When Shays and his men — who called themselves “Regulators” if they even called themselves anything — heard that an army was coming, they made a last-ditch attempt to forestall them by seizing the Springfield arsenal, where they wanted to control the federal government’s stockpiles of weapons, to keep them from being used against them. Just as important, in late January, were the barracks and stockpiles of provisions for the subsistence farmers who had been running a resistance movement out of their own root cellars.
The governor’s private army arrived in Springfield on Jan. 27, two days after Shays’ force of 1,200 men had been repulsed from the arsenal with cannon fire that killed four and wounded 20. The governor’s general pursued Shays to Pelham and then to Petersham, where he scattered Shays’ force for good on Feb. 4.
Historians have generally treated “Shays’ Rebellion” as a failure for this defeat. In reality, the protestors returned to their homes and they bided their time. Some staged guerilla actions against government collaborators, and for six weeks, western Massachusetts was convulsed by fires, intrigues, chases and arrests. But on April 1, the people went to the polls, and they elected John Hancock in a two-to-one landslide. By June, almost all of the economic policies that had tormented them were repealed.
What happened? Bowdoin and Adams did not understand that in a nonviolent protest, whoever spills the blood loses. Whoever can wave the bloody shirts wins the hearts and minds of the neutral populace, who will normally side with the victims of unjust force. Shays’ people had just spent five months demonstrating their restraint. The people knew that they were not a rabble or a mob. Whereas the government forces had bloody snow on their hands, and they looked a lot like the bloody and tyrannical British.
If Trump wants to send the Army against American citizens, he is sealing his fate with the voting public — or else he is backing himself into a corner, where he will only be able to save his political life by suspending elections, and ending the American experiment in representative government.

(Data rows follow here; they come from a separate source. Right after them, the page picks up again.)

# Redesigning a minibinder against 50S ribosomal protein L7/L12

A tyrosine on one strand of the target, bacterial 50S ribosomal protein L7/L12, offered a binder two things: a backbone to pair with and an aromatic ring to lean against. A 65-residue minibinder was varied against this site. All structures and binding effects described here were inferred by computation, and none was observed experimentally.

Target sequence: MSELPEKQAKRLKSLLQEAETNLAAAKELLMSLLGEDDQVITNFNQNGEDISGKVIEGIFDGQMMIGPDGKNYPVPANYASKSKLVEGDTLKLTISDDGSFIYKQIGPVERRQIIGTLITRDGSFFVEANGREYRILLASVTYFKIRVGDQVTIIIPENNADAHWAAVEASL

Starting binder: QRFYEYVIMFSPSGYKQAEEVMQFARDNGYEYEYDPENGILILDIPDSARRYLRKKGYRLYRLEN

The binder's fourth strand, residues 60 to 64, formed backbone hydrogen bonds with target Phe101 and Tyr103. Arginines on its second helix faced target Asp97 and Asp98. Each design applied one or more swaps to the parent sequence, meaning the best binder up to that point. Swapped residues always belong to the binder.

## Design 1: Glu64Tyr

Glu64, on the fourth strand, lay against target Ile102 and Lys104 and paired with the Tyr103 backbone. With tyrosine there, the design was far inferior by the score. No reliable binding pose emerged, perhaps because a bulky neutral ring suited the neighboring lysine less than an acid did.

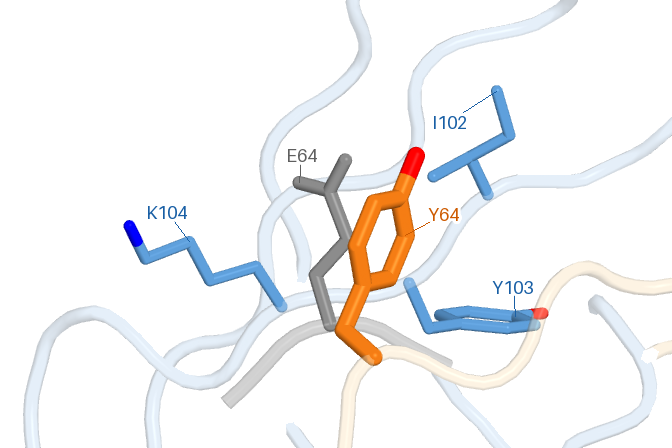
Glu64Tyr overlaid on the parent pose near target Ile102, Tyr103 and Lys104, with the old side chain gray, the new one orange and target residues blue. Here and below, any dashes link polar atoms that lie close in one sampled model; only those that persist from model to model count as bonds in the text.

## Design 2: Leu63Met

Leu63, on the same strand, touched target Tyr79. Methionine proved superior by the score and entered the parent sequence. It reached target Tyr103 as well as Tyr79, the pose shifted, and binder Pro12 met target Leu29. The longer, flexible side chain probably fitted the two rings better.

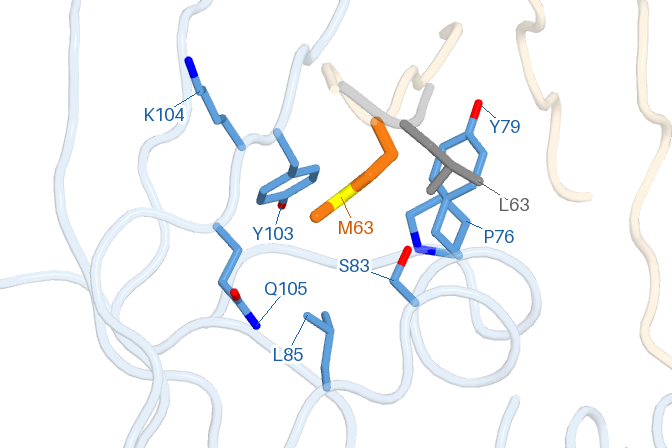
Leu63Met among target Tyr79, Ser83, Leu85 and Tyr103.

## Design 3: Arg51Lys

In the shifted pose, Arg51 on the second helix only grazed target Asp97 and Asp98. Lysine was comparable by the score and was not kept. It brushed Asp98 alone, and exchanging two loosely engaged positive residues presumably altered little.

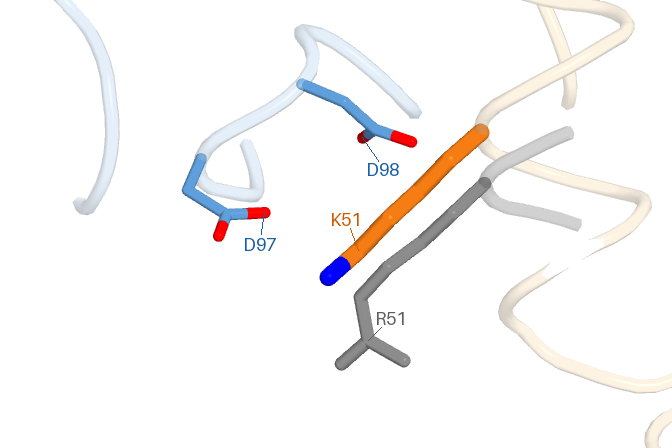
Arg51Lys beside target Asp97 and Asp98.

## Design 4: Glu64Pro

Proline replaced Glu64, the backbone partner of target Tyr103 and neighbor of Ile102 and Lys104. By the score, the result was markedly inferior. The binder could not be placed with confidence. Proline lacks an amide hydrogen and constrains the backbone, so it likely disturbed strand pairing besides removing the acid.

Let’s hope that in the spirit of Daniel Shays’ sustained and nonviolent protests, the general populace and also the powerful men inside the government understand the danger of the course our exasperated leader is considering, and lead him to the bargaining table, where quite enough blood has already been spilled, to justify compromises and reforms.
Daniel Bullen is the author of “The People’s History of Shays’ Rebellion,” which is currently under consideration with publishers. He lives in Easthampton.